Friday 28 August 2009

For someone who failed English in school...

... I am pretty surprised how now I think, dream and express myself better using this language.
I know my English is not perfect (far from it) and I know I make - a lot of - mistakes but for some weird reason when I try to write in Portuguese nowadays, I think it looks like a 10 years old wrote it.
Maybe the real problem is the fact I like to write like I talk, and for the best part of the last 7 years I have been talking in English, and definitely in the last year this has been at least 95% of the rate Portuguese/English use for me.
Is funny like some expressions simply take over, some expressions which don't have translation to Portuguese or sometimes I can't even recall how you would say something in Portuguese (the other day I was struggling to remember how to say lamb/sheep).
Don't get me wrong, I haven't forgotten my mother tongue, I don't believe it is possible to happen to anyone!
I just think my brain is better trained now to work in English. I love Portuguese, I am happy my Squeedge is also learning it so we can speak Portuguese between us, I still speak Portuguese with my Brazilian friends I have here, I write Portuguese e-mails, I listen to Brazilian music, I read Brazilian news... I always make sure I don't loose contact with it, just in case...
I like the richness of our language, but maybe that's exactly why my brain takes the English route, it is so much simpler! :)

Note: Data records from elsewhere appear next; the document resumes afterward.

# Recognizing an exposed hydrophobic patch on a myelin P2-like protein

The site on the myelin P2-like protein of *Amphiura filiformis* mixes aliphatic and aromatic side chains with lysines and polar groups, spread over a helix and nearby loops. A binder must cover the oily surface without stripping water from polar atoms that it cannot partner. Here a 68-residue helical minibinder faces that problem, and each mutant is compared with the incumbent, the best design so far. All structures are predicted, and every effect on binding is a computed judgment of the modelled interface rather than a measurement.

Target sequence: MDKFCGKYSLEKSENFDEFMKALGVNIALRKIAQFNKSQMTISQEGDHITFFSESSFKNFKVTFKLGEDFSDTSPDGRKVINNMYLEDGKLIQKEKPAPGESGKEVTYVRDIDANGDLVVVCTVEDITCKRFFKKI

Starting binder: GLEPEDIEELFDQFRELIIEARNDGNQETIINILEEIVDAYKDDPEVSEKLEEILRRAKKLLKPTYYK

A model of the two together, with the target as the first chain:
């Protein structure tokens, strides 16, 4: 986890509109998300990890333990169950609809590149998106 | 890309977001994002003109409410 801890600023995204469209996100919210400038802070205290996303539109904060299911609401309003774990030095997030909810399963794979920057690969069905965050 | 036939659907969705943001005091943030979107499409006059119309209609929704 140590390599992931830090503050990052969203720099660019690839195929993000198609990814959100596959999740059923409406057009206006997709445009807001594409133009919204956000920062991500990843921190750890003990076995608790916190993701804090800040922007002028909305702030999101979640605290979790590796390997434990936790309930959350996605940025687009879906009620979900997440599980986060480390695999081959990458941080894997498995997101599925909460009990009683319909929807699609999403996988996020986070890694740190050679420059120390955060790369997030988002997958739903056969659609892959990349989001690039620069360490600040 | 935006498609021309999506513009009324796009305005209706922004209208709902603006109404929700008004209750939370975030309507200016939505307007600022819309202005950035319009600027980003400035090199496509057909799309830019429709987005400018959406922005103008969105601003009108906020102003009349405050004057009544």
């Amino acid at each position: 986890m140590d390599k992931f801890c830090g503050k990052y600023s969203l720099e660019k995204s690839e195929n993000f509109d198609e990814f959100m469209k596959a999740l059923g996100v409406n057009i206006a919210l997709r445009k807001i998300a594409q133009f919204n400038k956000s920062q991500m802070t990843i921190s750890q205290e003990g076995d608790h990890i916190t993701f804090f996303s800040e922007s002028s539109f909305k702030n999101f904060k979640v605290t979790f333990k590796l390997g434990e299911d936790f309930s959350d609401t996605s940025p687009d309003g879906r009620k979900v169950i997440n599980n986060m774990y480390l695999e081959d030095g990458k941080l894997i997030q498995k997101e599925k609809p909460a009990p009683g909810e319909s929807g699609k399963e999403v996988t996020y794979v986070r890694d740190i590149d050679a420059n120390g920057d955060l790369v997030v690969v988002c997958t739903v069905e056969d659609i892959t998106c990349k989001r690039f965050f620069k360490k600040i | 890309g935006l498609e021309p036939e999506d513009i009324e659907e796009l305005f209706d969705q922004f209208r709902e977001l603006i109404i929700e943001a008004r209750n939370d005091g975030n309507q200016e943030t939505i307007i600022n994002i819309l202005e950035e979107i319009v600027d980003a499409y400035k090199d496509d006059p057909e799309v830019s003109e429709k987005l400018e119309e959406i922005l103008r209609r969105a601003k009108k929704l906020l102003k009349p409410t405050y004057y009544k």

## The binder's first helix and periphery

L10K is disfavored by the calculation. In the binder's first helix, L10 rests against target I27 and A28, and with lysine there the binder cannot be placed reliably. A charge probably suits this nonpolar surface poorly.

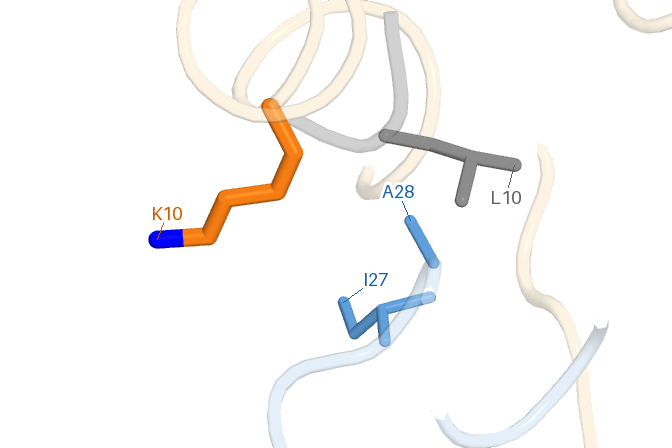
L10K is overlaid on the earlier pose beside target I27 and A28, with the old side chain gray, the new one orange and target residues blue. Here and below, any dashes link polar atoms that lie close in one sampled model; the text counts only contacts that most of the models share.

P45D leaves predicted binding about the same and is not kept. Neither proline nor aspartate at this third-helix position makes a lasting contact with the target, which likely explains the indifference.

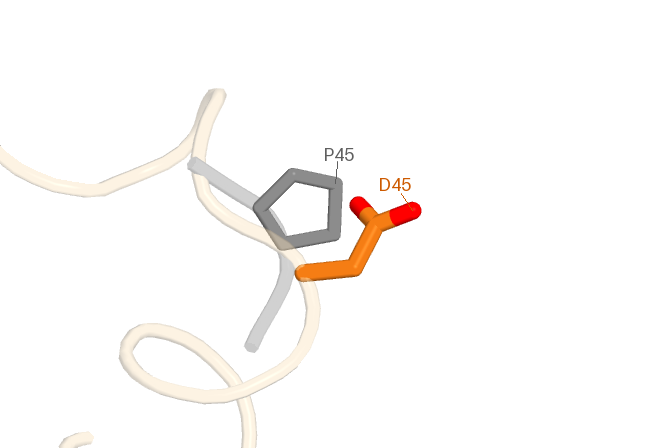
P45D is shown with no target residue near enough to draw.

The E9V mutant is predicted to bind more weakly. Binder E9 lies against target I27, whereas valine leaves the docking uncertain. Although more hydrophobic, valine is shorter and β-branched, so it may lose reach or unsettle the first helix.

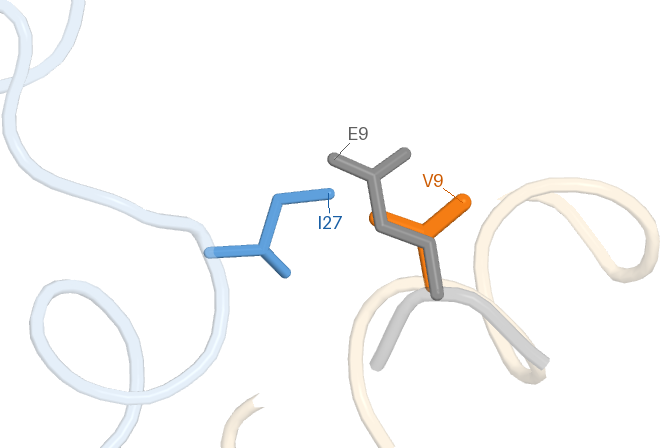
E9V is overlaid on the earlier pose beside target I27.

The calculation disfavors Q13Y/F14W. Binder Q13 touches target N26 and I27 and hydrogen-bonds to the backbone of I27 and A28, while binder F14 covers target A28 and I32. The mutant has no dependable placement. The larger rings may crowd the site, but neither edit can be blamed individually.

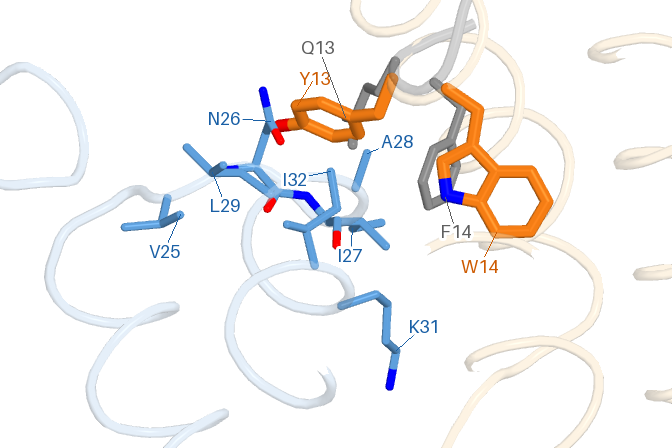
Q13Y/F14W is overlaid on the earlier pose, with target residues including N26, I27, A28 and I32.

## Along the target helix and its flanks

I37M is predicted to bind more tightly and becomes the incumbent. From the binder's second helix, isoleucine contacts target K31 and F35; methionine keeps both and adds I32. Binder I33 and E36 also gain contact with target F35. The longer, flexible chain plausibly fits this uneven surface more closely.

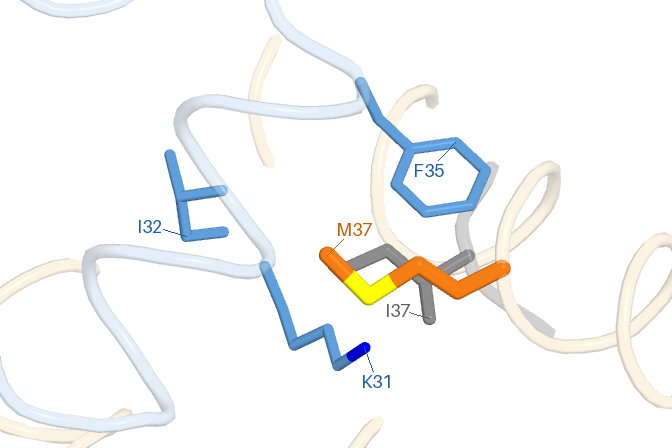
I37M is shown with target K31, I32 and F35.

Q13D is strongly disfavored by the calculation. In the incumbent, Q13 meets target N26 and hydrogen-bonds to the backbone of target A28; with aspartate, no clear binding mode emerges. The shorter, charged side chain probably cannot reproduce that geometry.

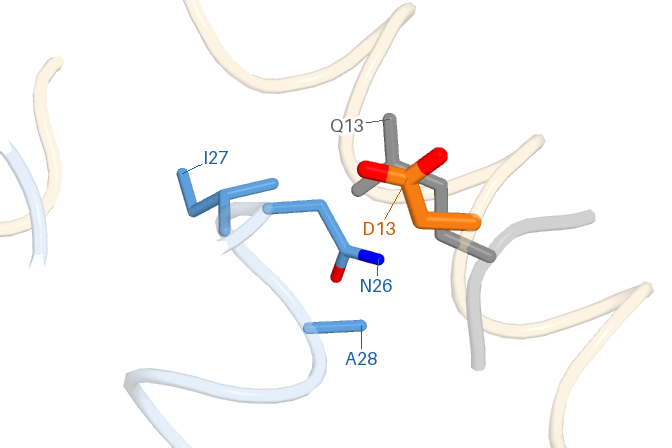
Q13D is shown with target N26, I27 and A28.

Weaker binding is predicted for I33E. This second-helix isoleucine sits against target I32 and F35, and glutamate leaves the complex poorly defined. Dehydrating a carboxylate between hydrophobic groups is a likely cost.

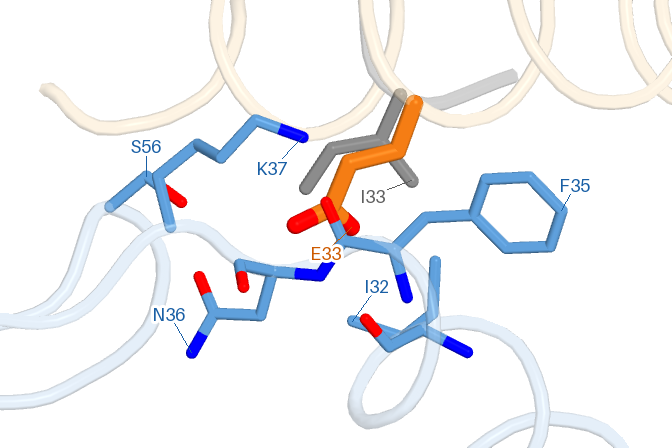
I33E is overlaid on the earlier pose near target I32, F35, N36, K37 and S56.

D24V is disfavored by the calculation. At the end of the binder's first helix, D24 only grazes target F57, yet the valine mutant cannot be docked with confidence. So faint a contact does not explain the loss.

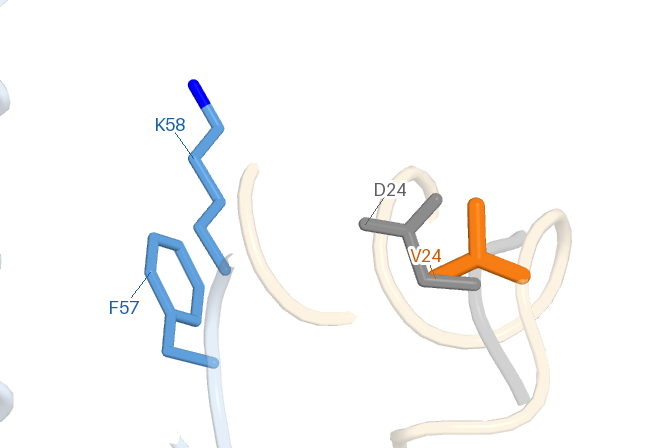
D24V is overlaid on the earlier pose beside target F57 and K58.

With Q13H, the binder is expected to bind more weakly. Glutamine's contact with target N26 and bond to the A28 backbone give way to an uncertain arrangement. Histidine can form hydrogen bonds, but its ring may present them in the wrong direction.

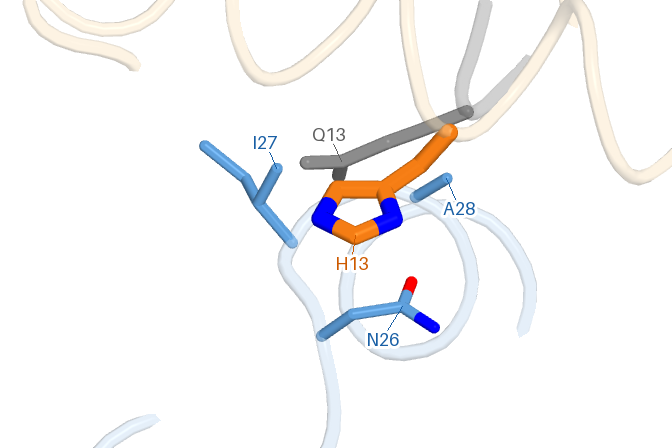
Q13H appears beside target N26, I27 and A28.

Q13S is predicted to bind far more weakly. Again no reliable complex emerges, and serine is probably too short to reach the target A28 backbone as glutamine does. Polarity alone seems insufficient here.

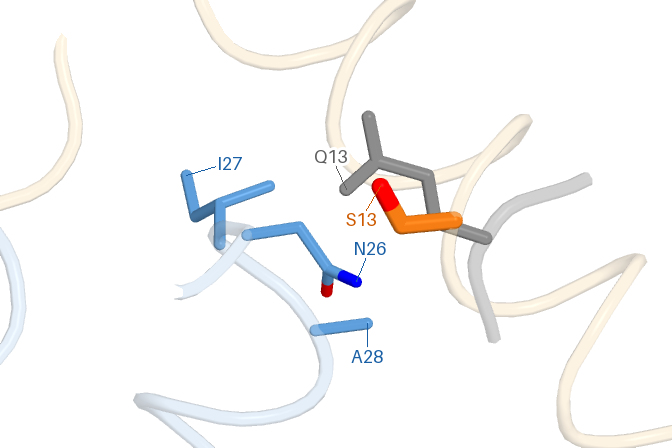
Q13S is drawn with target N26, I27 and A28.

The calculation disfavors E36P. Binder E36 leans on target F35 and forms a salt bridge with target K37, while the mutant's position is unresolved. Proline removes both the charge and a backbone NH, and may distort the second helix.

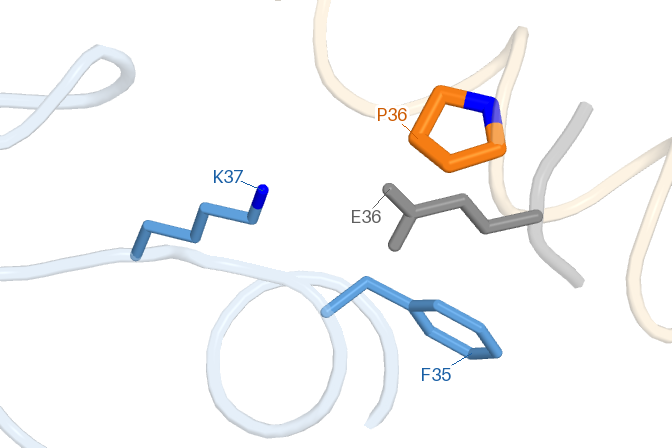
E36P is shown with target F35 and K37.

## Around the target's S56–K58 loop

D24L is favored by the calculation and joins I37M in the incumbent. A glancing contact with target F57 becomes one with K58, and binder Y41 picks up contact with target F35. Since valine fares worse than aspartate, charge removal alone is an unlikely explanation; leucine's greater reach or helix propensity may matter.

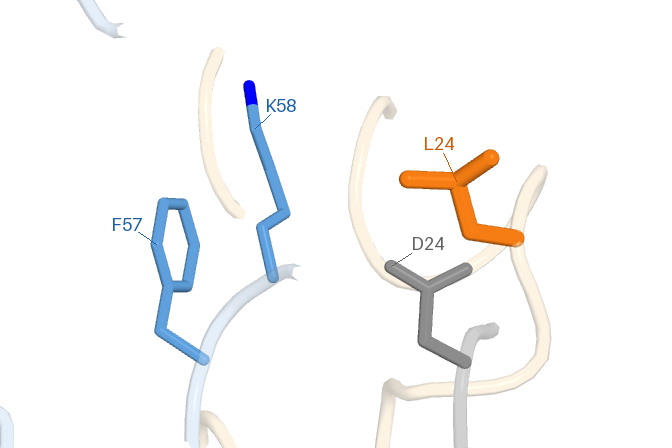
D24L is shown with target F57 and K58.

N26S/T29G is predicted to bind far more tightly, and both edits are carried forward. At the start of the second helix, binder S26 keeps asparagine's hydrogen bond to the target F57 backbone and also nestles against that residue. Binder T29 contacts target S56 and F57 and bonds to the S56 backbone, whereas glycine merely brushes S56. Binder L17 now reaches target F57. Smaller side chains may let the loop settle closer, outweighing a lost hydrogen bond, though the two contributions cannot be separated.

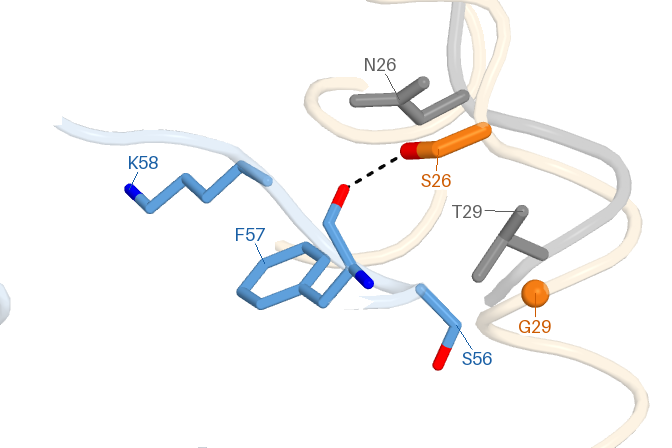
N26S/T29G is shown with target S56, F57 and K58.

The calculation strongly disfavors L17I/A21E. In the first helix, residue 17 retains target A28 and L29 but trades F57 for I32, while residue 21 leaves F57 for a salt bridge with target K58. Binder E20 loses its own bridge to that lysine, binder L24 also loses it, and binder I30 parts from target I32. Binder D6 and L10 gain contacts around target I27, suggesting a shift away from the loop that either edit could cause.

So here you go, this is why I write in English, but I have put a translator on the write side of the blog, and you can comment either way, as long as it is one of the two!

Monday 24 August 2009

What a difference 2 years make...

I've just realized how people's life change even when you're not watching them.
I know, it is stupid and obvious, of course their lives change! Is not like they would wait sitting on naughty corner while little me here (gosh I hope this acronym is nothing rude!) had her own problems to deal with, but what I mean is that while I was taking time off from my virtual life, I thought people's life would not change that much, naively enough.
To go back to old virtual friendships, chapters of books I was used to read, like a soap opera I~d watch everyday...
I thought I would just start following them again, from the last time I remember reading the last word they wrote on the last day I felt in a sane, happy, with not-a-care-in-the-world mood enough to go through my routine of checking if they needed a friend's shoulder to cry on, a friend's word to rely on, or a friend's cheer to celebrate on.
During this 2+ years (almost 3) my life went through such turmoil I could barely cope with my problems, let alone cope with others.
And their lives did everything but freeze.
Some got married, some split up, some had children who are now big and smiley, some learnt some instruments... Some changed jobs, some travelled and changed countries!Some are on the same life but with a different outlook...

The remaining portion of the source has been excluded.